The final interim rule establishing the IDR process differed from that standard in that it specified that “the IDR entity must begin with the presumption that the QPA is the appropriate off-grid rate” and “must select the offer closest to the QPA unless the IDR certified entity determines that credible information submitted by either party clearly demonstrates that the QPA differs materially from the appropriate offline rate.5 The Texas Medical Association and several other supplier organizations have filed litigation contesting this aspect of the interim final rules. On February 23, 2022, the first judge to rule on these cases found this aspect of the rules (1) to conflict with the terms of the NSA and (2) to be improperly promulgated under the Administrative Procedure Act. The district court overturned provisions requiring IDR entities to select the offer closest to the QPA unless credible information was presented clearly demonstrating that the QPA differs materially from the appropriate rate.6 On February 28, HHS and the Department of Labor said they would withdraw guidance documents that are based on or relate to invalidated parts of the rules, republish the guidance documents, and provide training to IDR bodies on the revised guide.7 However, the government has challenged the district court’s decision in the United States Court of Appeals, Fifth Circuit, and also said it intends to issue a final rule on the IDR trial shortly.

So, despite all the diligence required to abide by these rules, they may be in the process of changing again.


1 Among other client engagements on the NSA, I have written NSA medical guides for the American Medical Association, which, in part, address similar topics such as this article: American Medical Association Toolkit for Physicians: Preparing for Implementation of the No Surprises Act (2022) and American Medical Association Toolkit for Physicians: Disputing Out-of-Network Payments Using the No Surprises Act Independent Dispute Resolution Process (2022).

2 45 CFR § 149.610 (a) (2) (ii), (iii).

3 45 CFR § 149.620.

4 45 CFR § 149.420 (c), (d), (e).
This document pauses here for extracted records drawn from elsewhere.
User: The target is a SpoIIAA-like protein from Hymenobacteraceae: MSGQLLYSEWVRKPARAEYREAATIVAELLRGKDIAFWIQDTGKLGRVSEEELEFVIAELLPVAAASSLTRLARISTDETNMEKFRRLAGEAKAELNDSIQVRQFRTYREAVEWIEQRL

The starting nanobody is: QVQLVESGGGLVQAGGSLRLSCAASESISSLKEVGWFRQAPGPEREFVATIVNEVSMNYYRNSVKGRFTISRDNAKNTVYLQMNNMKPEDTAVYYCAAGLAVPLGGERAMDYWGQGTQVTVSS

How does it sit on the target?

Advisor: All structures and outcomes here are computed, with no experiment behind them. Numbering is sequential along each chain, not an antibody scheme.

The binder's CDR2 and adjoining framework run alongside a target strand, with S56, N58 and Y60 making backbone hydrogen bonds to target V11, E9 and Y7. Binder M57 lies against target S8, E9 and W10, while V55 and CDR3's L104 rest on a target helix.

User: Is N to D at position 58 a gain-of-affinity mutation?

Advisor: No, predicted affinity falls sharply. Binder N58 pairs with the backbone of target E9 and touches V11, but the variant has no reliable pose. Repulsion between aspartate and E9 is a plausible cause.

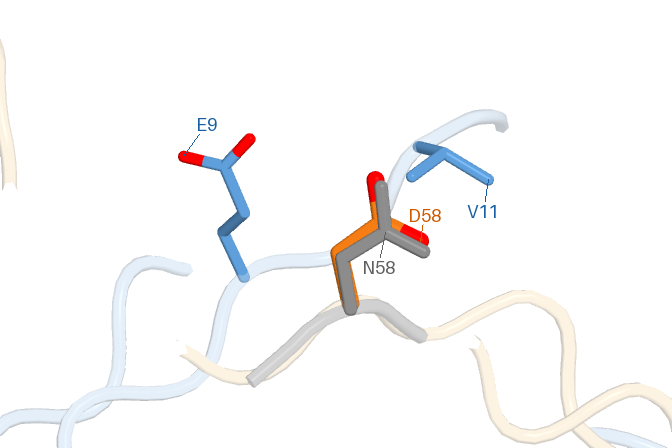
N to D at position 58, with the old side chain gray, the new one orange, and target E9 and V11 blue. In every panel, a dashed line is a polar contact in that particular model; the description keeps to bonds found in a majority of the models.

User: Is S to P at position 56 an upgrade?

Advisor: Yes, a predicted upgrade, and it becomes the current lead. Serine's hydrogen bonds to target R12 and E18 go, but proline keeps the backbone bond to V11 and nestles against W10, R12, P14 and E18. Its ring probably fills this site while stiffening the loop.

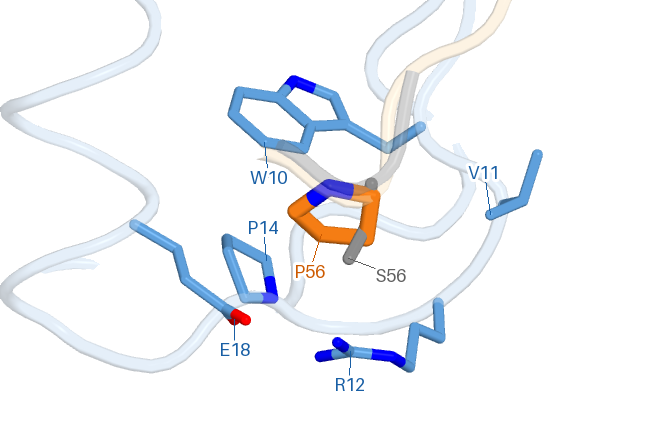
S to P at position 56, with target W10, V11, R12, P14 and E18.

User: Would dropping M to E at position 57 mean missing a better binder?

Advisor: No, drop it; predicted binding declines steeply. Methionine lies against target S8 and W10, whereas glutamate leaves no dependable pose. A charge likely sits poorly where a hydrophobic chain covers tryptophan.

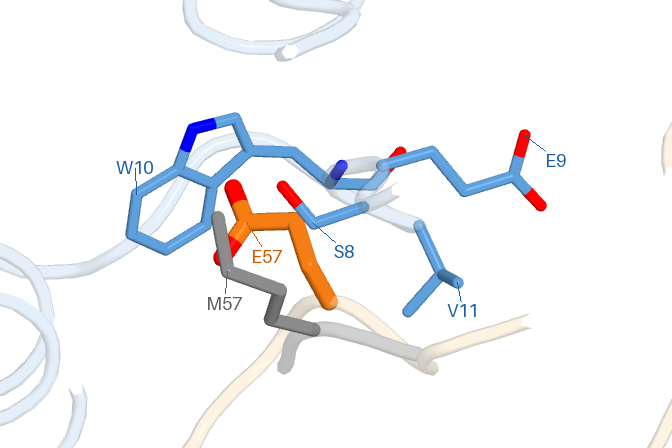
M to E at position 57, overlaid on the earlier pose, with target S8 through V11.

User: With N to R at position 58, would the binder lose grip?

The standard form is available here: https://www.cms.gov/files/document/standard-notice-consent-forms-nonparticipating-providers-emergency-facilities-regarding-consumer.pdf.

5 Requirements relating to surprise billing; Part II, 86 Fed. Reg. 55980, 55984 (October 7, 2021).

6 Texas Med. Ass’n v. United States Department of Health and Human Services, No. 6: 21-cv-425 (ED Tex. 23 February 2022).

7 Centers for Medicare and Medicaid Services, Memorandum on Continuing Protections for Surprise Billing for Consumers (2022).